RECORDED INFORMATION —
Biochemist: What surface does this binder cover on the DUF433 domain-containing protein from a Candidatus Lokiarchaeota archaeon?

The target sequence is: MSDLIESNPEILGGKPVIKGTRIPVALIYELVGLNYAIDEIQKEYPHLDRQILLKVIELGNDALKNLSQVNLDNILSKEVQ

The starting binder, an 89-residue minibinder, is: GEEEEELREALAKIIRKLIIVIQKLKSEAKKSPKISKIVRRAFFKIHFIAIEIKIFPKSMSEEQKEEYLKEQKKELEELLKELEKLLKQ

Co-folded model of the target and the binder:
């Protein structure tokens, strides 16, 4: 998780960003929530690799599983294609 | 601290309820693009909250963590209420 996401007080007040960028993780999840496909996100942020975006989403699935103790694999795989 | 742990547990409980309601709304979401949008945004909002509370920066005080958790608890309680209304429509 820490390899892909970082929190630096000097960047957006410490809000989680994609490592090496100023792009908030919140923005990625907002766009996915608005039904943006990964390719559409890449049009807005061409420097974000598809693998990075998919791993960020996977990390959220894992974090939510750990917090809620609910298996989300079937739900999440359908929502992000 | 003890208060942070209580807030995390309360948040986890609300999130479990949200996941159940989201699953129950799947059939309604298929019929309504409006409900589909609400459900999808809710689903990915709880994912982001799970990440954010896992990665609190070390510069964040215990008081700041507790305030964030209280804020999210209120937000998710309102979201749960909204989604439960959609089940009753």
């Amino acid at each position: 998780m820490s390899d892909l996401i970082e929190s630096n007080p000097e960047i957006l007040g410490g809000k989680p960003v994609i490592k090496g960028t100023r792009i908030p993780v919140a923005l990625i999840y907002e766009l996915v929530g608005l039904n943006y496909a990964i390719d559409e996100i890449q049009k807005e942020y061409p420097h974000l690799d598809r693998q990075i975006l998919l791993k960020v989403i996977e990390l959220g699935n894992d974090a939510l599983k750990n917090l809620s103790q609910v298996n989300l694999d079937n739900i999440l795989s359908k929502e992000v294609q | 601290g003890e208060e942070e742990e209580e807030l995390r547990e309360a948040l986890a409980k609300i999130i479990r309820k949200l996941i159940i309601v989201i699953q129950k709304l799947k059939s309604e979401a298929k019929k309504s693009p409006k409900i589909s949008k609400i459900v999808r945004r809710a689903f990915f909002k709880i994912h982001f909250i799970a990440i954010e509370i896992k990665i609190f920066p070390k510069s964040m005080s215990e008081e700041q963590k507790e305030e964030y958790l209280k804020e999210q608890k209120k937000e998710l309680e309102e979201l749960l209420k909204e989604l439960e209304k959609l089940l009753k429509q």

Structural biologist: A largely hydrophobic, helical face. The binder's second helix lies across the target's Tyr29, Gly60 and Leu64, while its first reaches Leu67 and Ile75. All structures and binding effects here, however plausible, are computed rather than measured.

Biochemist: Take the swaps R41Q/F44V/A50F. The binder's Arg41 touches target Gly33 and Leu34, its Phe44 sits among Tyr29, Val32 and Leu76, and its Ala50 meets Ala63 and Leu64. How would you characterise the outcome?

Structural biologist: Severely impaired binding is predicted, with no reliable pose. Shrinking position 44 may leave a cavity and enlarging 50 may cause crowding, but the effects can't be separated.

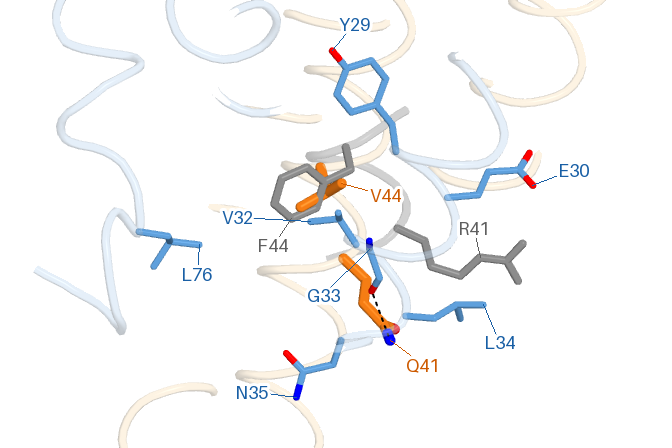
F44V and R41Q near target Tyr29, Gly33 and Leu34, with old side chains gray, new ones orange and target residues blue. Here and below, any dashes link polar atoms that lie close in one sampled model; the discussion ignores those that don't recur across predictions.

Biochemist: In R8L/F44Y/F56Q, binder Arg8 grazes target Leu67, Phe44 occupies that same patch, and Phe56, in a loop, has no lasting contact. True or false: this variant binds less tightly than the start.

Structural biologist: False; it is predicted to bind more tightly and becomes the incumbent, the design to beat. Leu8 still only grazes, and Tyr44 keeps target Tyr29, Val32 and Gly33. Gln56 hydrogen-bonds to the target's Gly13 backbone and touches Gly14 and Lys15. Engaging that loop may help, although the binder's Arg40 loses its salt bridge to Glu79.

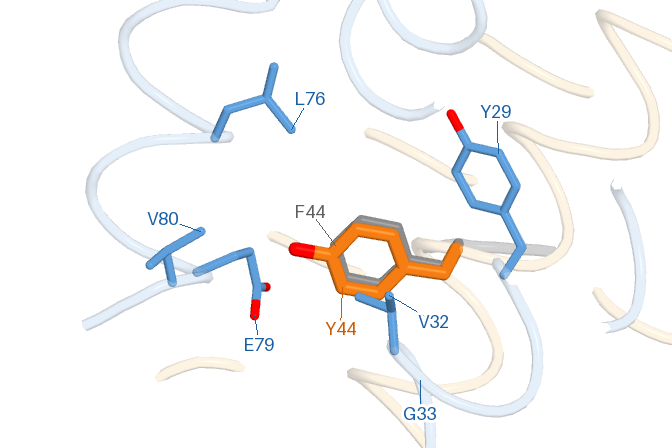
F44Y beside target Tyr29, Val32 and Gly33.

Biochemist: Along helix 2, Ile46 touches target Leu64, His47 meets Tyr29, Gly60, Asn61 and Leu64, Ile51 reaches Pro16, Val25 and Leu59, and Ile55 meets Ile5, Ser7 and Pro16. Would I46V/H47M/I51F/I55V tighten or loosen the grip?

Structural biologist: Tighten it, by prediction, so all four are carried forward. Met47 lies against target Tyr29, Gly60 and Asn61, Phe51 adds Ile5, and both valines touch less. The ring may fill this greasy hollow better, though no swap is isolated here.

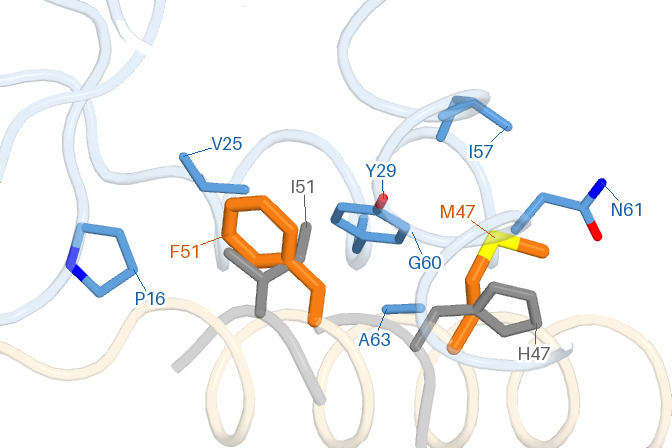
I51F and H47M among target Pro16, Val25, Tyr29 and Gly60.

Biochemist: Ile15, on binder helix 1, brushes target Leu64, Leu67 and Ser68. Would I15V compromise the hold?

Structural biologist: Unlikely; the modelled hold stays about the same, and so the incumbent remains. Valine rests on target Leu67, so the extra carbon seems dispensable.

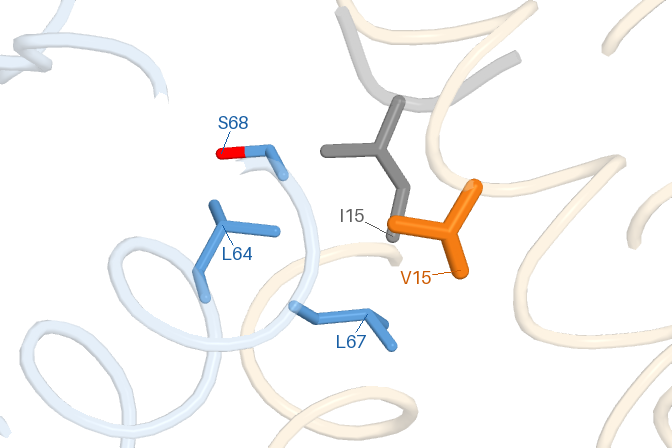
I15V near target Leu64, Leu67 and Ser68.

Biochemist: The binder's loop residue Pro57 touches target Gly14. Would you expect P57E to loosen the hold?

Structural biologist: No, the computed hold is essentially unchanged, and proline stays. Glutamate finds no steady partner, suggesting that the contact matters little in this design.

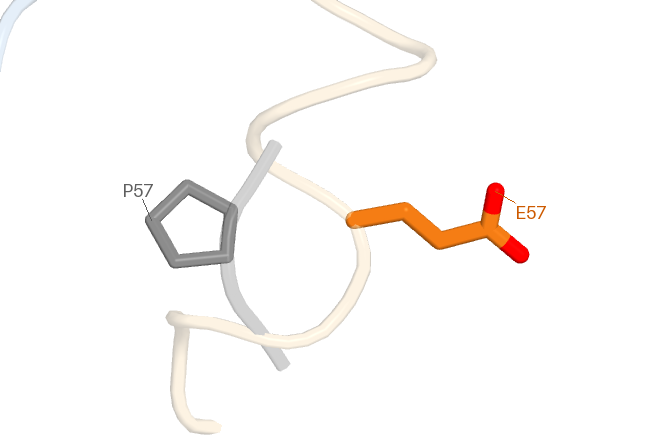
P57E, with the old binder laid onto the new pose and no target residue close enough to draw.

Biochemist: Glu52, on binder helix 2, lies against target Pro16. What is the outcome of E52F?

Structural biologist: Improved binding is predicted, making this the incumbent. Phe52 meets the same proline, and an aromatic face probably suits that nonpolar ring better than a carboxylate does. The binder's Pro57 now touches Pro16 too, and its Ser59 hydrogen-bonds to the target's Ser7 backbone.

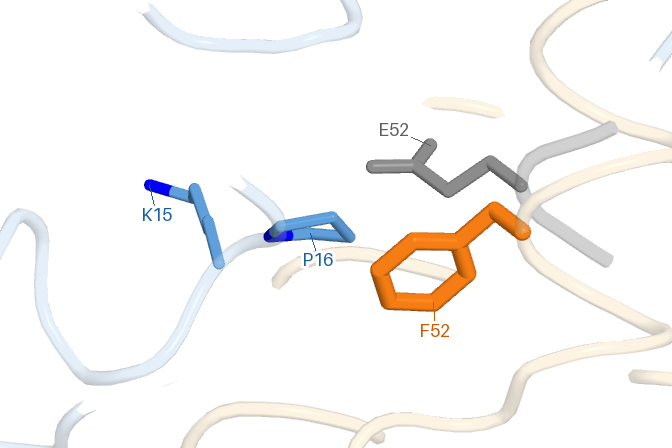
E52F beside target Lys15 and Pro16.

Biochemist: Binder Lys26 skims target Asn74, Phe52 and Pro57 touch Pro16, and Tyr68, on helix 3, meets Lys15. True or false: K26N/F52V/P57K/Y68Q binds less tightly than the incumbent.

WORK TASK — Each record above should be returned unchanged, except that the pictures are dropped.

OUTPUT OF THE TASK —
Biochemist: What surface does this binder cover on the DUF433 domain-containing protein from a Candidatus Lokiarchaeota archaeon?

The target sequence is: MSDLIESNPEILGGKPVIKGTRIPVALIYELVGLNYAIDEIQKEYPHLDRQILLKVIELGNDALKNLSQVNLDNILSKEVQ

The starting binder, an 89-residue minibinder, is: GEEEEELREALAKIIRKLIIVIQKLKSEAKKSPKISKIVRRAFFKIHFIAIEIKIFPKSMSEEQKEEYLKEQKKELEELLKELEKLLKQ

Co-folded model of the target and the binder:
């Protein structure tokens, strides 16, 4: 998780960003929530690799599983294609 | 601290309820693009909250963590209420 996401007080007040960028993780999840496909996100942020975006989403699935103790694999795989 | 742990547990409980309601709304979401949008945004909002509370920066005080958790608890309680209304429509 820490390899892909970082929190630096000097960047957006410490809000989680994609490592090496100023792009908030919140923005990625907002766009996915608005039904943006990964390719559409890449049009807005061409420097974000598809693998990075998919791993960020996977990390959220894992974090939510750990917090809620609910298996989300079937739900999440359908929502992000 | 003890208060942070209580807030995390309360948040986890609300999130479990949200996941159940989201699953129950799947059939309604298929019929309504409006409900589909609400459900999808809710689903990915709880994912982001799970990440954010896992990665609190070390510069964040215990008081700041507790305030964030209280804020999210209120937000998710309102979201749960909204989604439960959609089940009753």
């Amino acid at each position: 998780m820490s390899d892909l996401i970082e929190s630096n007080p000097e960047i957006l007040g410490g809000k989680p960003v994609i490592k090496g960028t100023r792009i908030p993780v919140a923005l990625i999840y907002e766009l996915v929530g608005l039904n943006y496909a990964i390719d559409e996100i890449q049009k807005e942020y061409p420097h974000l690799d598809r693998q990075i975006l998919l791993k960020v989403i996977e990390l959220g699935n894992d974090a939510l599983k750990n917090l809620s103790q609910v298996n989300l694999d079937n739900i999440l795989s359908k929502e992000v294609q | 601290g003890e208060e942070e742990e209580e807030l995390r547990e309360a948040l986890a409980k609300i999130i479990r309820k949200l996941i159940i309601v989201i699953q129950k709304l799947k059939s309604e979401a298929k019929k309504s693009p409006k409900i589909s949008k609400i459900v999808r945004r809710a689903f990915f909002k709880i994912h982001f909250i799970a990440i954010e509370i896992k990665i609190f920066p070390k510069s964040m005080s215990e008081e700041q963590k507790e305030e964030y958790l209280k804020e999210q608890k209120k937000e998710l309680e309102e979201l749960l209420k909204e989604l439960e209304k959609l089940l009753k429509q």

Structural biologist: A largely hydrophobic, helical face. The binder's second helix lies across the target's Tyr29, Gly60 and Leu64, while its first reaches Leu67 and Ile75. All structures and binding effects here, however plausible, are computed rather than measured.

Biochemist: Take the swaps R41Q/F44V/A50F. The binder's Arg41 touches target Gly33 and Leu34, its Phe44 sits among Tyr29, Val32 and Leu76, and its Ala50 meets Ala63 and Leu64. How would you characterise the outcome?

Structural biologist: Severely impaired binding is predicted, with no reliable pose. Shrinking position 44 may leave a cavity and enlarging 50 may cause crowding, but the effects can't be separated.

F44V and R41Q near target Tyr29, Gly33 and Leu34, with old side chains gray, new ones orange and target residues blue. Here and below, any dashes link polar atoms that lie close in one sampled model; the discussion ignores those that don't recur across predictions.

Biochemist: In R8L/F44Y/F56Q, binder Arg8 grazes target Leu67, Phe44 occupies that same patch, and Phe56, in a loop, has no lasting contact. True or false: this variant binds less tightly than the start.

Structural biologist: False; it is predicted to bind more tightly and becomes the incumbent, the design to beat. Leu8 still only grazes, and Tyr44 keeps target Tyr29, Val32 and Gly33. Gln56 hydrogen-bonds to the target's Gly13 backbone and touches Gly14 and Lys15. Engaging that loop may help, although the binder's Arg40 loses its salt bridge to Glu79.

F44Y beside target Tyr29, Val32 and Gly33.

Biochemist: Along helix 2, Ile46 touches target Leu64, His47 meets Tyr29, Gly60, Asn61 and Leu64, Ile51 reaches Pro16, Val25 and Leu59, and Ile55 meets Ile5, Ser7 and Pro16. Would I46V/H47M/I51F/I55V tighten or loosen the grip?

Structural biologist: Tighten it, by prediction, so all four are carried forward. Met47 lies against target Tyr29, Gly60 and Asn61, Phe51 adds Ile5, and both valines touch less. The ring may fill this greasy hollow better, though no swap is isolated here.

I51F and H47M among target Pro16, Val25, Tyr29 and Gly60.

Biochemist: Ile15, on binder helix 1, brushes target Leu64, Leu67 and Ser68. Would I15V compromise the hold?

Structural biologist: Unlikely; the modelled hold stays about the same, and so the incumbent remains. Valine rests on target Leu67, so the extra carbon seems dispensable.

I15V near target Leu64, Leu67 and Ser68.

Biochemist: The binder's loop residue Pro57 touches target Gly14. Would you expect P57E to loosen the hold?

Structural biologist: No, the computed hold is essentially unchanged, and proline stays. Glutamate finds no steady partner, suggesting that the contact matters little in this design.

P57E, with the old binder laid onto the new pose and no target residue close enough to draw.

Biochemist: Glu52, on binder helix 2, lies against target Pro16. What is the outcome of E52F?

Structural biologist: Improved binding is predicted, making this the incumbent. Phe52 meets the same proline, and an aromatic face probably suits that nonpolar ring better than a carboxylate does. The binder's Pro57 now touches Pro16 too, and its Ser59 hydrogen-bonds to the target's Ser7 backbone.

E52F beside target Lys15 and Pro16.

Biochemist: Binder Lys26 skims target Asn74, Phe52 and Pro57 touch Pro16, and Tyr68, on helix 3, meets Lys15. True or false: K26N/F52V/P57K/Y68Q binds less tightly than the incumbent.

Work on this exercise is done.